Pendant des années, ce qui fut promis aux Palestiniens, c’est la construction progressive d’une solution dans la confiance et le dialogue. Le Peuple palestinien, cependant, s’est heurté à la réalité d’un processus organisé non pas sur ces deux exigences (vidées de leur sens), mais sur le mensonge, sur la force et la violence dans le maintien délibéré d’une logique dominatrice de puissance. C’est ce processus là qui continue aujourd’hui, dans un nouveau contexte très problématique, dans l’indifférence de beaucoup et dans la complicité de tous ceux qui choisissent de laisser faire. Cette situation appelle, au côté des mouvements de solidarité toujours très actifs, des comportements politiques de contre-offensive.

1) Résolution du 11 décembre 1948.

2) Voir par exemple « Israel gives secret aid to syrian rebels. Fighters near Golan heights in Syria receive cash and humanitarian help », The Wall Street Journal, June 18, 2017. Voir aussi « Inside Israël secret program to back syrian rebels », Foreign Policy, Elysabeth Tsurkov, September 6, 2018.

3) Voir par exemple « Les Européens estiment qu’Israël menacent la paix », Jean-Christophe Ploquin, La Croix, 4 novembre 2003.

4) Voir Yediot Ahronot, 10 décembre 2013.

5) i24 news, 21 mai 2015.

6) Voir Médiapart, Olivia Elias, 6 mai 2016. Article tiré du quotidien canadien La Presse du 5 mai 2016. A noter que Yair Golan a démissionné de sa responsabilité quelques semaines plus tard, mais il refusa de retirer ses propos.

7) « I’m an israeli leftist and I’m not afraid », Avraham Burg, Haaretz, 28 décembre 2015. Avraham Burg est un ancien Président de la Knesset (1999-2003).

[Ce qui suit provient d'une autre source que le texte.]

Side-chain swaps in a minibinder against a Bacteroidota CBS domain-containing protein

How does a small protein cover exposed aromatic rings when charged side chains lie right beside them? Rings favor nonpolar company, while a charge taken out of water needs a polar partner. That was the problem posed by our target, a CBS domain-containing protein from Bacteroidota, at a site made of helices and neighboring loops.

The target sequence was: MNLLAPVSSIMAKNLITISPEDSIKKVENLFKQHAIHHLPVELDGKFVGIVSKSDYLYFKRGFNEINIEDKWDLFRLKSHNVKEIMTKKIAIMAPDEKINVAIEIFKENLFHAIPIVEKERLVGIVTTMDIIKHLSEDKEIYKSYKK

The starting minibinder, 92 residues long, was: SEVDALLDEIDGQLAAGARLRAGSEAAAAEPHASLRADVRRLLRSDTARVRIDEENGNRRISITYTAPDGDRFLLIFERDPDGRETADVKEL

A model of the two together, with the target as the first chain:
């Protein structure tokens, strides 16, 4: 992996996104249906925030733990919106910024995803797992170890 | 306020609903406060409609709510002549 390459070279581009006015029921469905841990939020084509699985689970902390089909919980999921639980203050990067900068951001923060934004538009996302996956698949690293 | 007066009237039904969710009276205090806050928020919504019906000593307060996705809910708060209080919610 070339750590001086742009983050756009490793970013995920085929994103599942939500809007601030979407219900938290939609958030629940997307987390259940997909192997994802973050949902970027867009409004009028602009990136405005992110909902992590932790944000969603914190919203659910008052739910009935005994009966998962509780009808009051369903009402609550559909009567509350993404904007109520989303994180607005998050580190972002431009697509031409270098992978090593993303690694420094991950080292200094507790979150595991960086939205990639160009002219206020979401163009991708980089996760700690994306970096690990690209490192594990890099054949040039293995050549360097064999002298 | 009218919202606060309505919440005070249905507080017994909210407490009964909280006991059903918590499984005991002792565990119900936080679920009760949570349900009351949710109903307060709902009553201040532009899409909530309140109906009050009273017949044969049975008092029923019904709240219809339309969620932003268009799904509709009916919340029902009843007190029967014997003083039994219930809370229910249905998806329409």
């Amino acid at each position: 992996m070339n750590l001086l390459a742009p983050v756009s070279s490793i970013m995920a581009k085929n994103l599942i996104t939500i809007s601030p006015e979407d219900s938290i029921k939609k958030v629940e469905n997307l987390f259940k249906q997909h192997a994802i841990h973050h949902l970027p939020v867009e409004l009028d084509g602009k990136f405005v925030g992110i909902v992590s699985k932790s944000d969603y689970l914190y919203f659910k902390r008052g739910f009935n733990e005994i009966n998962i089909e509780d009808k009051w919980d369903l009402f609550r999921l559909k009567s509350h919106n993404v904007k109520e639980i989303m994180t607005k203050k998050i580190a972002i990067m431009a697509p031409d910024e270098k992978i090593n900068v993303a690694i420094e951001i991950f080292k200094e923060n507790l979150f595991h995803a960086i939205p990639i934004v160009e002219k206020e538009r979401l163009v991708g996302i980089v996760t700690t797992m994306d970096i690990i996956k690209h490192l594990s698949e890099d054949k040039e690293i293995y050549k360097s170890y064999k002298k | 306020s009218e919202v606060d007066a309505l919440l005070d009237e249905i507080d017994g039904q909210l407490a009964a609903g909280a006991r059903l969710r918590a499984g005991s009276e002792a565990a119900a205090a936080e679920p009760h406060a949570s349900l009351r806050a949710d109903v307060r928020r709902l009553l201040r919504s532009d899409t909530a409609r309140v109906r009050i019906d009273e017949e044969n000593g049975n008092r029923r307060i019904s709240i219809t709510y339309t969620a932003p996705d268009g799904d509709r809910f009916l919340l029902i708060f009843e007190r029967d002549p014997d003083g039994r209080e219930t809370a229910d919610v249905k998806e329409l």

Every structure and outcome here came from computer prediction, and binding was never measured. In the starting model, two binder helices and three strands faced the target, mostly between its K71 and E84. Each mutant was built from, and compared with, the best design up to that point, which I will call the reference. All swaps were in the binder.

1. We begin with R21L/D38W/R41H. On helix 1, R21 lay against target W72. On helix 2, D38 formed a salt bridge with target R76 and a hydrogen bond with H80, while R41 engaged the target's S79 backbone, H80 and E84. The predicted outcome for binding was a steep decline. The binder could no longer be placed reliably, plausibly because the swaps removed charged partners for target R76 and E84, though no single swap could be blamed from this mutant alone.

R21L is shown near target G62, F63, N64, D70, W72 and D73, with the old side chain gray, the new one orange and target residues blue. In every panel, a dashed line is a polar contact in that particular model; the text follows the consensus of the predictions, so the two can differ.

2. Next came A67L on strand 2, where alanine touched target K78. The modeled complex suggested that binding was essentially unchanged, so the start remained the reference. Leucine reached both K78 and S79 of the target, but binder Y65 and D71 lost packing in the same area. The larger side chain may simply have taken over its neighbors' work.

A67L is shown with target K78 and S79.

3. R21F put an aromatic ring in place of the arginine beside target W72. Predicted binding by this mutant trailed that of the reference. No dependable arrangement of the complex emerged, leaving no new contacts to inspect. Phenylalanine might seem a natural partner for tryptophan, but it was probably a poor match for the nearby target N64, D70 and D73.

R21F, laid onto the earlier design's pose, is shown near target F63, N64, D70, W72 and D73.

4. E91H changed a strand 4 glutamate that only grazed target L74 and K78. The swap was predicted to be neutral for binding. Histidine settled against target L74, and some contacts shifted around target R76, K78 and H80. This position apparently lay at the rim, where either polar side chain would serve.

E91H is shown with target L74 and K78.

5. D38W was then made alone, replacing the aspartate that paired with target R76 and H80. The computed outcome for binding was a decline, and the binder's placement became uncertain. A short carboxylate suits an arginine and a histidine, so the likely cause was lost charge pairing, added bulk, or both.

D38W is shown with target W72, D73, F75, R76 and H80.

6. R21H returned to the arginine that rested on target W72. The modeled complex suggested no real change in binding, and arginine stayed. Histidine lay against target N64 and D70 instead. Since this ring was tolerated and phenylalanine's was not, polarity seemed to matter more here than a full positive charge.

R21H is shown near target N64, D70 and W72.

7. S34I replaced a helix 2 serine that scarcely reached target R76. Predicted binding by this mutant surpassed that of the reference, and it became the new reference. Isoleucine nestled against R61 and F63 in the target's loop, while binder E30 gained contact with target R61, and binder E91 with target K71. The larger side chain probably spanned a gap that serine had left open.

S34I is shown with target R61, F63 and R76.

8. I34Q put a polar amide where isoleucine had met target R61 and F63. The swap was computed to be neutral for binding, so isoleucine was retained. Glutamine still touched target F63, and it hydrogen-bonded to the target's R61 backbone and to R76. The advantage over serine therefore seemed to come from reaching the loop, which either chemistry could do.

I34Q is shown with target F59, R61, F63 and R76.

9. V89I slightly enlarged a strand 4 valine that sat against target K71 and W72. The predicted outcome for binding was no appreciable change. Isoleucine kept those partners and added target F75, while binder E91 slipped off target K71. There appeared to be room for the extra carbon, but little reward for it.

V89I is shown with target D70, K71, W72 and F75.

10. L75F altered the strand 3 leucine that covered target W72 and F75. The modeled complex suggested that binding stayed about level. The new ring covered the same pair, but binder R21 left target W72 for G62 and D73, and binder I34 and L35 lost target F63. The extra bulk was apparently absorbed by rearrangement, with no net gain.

8) « Behead arab-israelis opposed to state, says Foreign minister », Newsweek, Jack Moore, 3 septembre 2015.

9) Le 10 avril 2002, le Parlement européen, en raison des agressions du régime de Tel-Aviv, notamment contre des camps de réfugiés, a adopté une résolution demandant la suspension de l’Accord d’association UE/Israël tant qu’Israël ne respectera pas les droits de l’homme et les principes démocratiques.